Alum’s new album uses live band style

Marc Unger December 8, 2016 0

Talent comes and goes on every street corner around this country of ours. Sitting on the old rocking chair in motown Mississippi or skipping down the alley of Sinatra’s stomping grounds could be the next wonder of the recorded experience.

Some of these gems hone their craft in a musical education until they can’t stand the sight of a piano they produce wonders on.

Our very own Elizabethtown College has humbly accepted the musical maiden in question to their ranks for a rigorous four years in the basement of Zug Hall.

Her time at Etown may be over, but Genesis Lorraine of the Class of 2015 will charm audiences of thousands just as she did her compatriots here at the College.

The band “Genesis Lorraine and Her 8-Track Mind” recently released their debut album of the same name last month.

Lorraine’s time at Elizabethtown was mostly spent in the Music Therapy department in Zug Hall, granting her talents and healing charm to any client that would have her. Now a working musician, she spends most of her time with the band, as well as teaching lessons on the side.

The band consists of local musicians, including Cody Thompson ‘17, a Music Therapy senior and virtuosic saxophone player. Others are seasoned musicians that have been playing in the Central Pennsylvania music scene for decades.

Their recent schedule consists of live shows in the Harrisburg area, along with plans for the album following this one mentioned here.

Right on the cover it says, “100% Autotune Free.” Not many musicians today have the brawn to record an entire record with no technological assistance. Knowing her from her concert gigs and time at Etown, autotune would be a hinderance rather than helpful.

Her sound is classically trained at heart, and emits a purity of character that cannot be found on a fixed audio file. Kudos to her bravery and confidence on this wonderful album of hers.

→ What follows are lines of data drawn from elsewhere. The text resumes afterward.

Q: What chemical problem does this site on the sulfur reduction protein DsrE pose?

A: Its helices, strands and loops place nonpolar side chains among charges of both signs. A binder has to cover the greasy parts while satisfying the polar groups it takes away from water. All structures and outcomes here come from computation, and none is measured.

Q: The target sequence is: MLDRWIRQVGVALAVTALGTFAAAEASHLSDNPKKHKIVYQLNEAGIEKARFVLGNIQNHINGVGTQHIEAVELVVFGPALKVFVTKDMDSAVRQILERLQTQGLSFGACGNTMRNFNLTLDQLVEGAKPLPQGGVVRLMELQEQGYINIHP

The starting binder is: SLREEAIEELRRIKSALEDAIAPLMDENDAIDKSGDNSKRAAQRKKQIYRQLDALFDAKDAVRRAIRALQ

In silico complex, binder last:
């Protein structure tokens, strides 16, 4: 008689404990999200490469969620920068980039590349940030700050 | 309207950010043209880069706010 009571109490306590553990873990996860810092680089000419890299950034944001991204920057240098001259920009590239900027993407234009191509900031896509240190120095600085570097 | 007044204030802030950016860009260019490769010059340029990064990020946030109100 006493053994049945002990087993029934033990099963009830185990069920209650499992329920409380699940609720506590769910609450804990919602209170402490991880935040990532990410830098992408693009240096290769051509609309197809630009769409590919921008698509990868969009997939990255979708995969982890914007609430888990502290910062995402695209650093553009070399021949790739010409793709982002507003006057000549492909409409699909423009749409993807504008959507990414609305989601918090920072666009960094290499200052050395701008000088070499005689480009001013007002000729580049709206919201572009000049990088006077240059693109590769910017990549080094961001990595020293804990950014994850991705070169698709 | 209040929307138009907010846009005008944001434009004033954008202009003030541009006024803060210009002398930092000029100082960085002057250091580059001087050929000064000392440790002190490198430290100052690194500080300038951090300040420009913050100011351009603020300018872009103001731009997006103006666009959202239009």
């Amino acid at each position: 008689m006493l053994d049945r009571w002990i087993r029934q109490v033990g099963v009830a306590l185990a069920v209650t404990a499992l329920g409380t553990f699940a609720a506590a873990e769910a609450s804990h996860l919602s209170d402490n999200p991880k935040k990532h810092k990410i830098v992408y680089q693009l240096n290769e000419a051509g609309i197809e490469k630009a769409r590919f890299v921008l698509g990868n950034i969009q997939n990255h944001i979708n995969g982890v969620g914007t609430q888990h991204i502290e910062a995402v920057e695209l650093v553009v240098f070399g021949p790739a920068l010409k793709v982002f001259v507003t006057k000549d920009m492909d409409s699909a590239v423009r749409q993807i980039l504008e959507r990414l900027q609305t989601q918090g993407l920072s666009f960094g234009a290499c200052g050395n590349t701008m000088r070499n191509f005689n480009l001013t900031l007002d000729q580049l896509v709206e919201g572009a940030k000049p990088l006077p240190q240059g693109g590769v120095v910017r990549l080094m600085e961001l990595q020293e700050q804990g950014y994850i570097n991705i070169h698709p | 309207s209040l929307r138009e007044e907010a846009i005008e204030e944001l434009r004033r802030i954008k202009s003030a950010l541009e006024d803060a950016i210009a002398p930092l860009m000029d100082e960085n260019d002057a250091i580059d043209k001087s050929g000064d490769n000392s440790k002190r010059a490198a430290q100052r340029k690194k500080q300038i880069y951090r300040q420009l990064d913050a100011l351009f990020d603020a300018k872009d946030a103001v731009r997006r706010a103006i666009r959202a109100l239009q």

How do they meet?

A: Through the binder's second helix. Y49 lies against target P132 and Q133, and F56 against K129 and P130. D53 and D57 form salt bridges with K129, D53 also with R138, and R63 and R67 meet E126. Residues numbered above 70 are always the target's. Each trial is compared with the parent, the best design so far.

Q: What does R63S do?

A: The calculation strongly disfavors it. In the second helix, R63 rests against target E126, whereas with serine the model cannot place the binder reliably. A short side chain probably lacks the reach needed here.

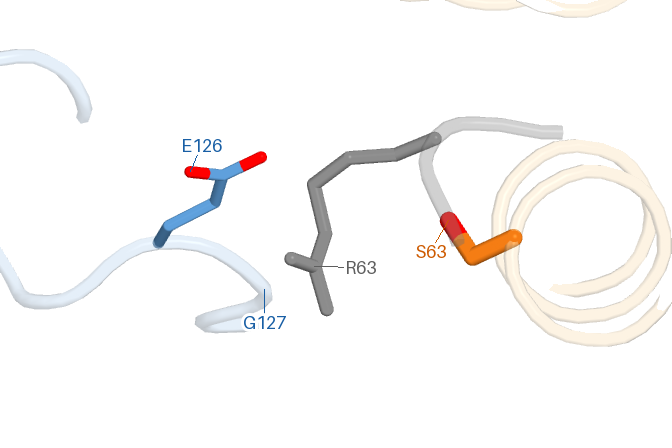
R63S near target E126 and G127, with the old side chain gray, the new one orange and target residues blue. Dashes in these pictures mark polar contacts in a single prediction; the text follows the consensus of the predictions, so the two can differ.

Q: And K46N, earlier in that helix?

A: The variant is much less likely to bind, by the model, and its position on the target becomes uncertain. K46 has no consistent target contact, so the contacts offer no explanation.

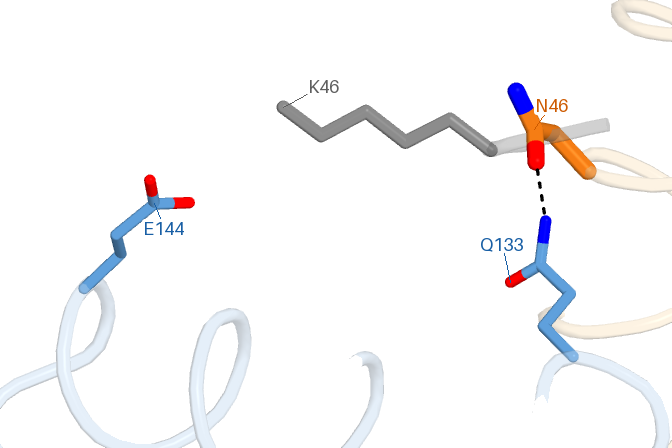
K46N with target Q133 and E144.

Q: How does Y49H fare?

The CD itself consists of nine songs—one of which is a bonus track—exploring different sounds in the jazz and blues-rock spectrum. Only two of the tracks on the regular album are covers, leaving enough room for the pallet of colorful timbres expressed in her original work. Genesis wastes no time, jumping out of the speakers parachute and all in “Skydiver.”

A classic framework that succeeds time and time again, the song grooves down the atmosphere at a comfortable pace. Her belts high in the sky, Genesis puts her heart into the microphone with every carefully placed note and vocal augmentation. Her parachute of musicians blissfully place her on the driver’s seat of a stolen hot rod in “Catch Me if You Can.”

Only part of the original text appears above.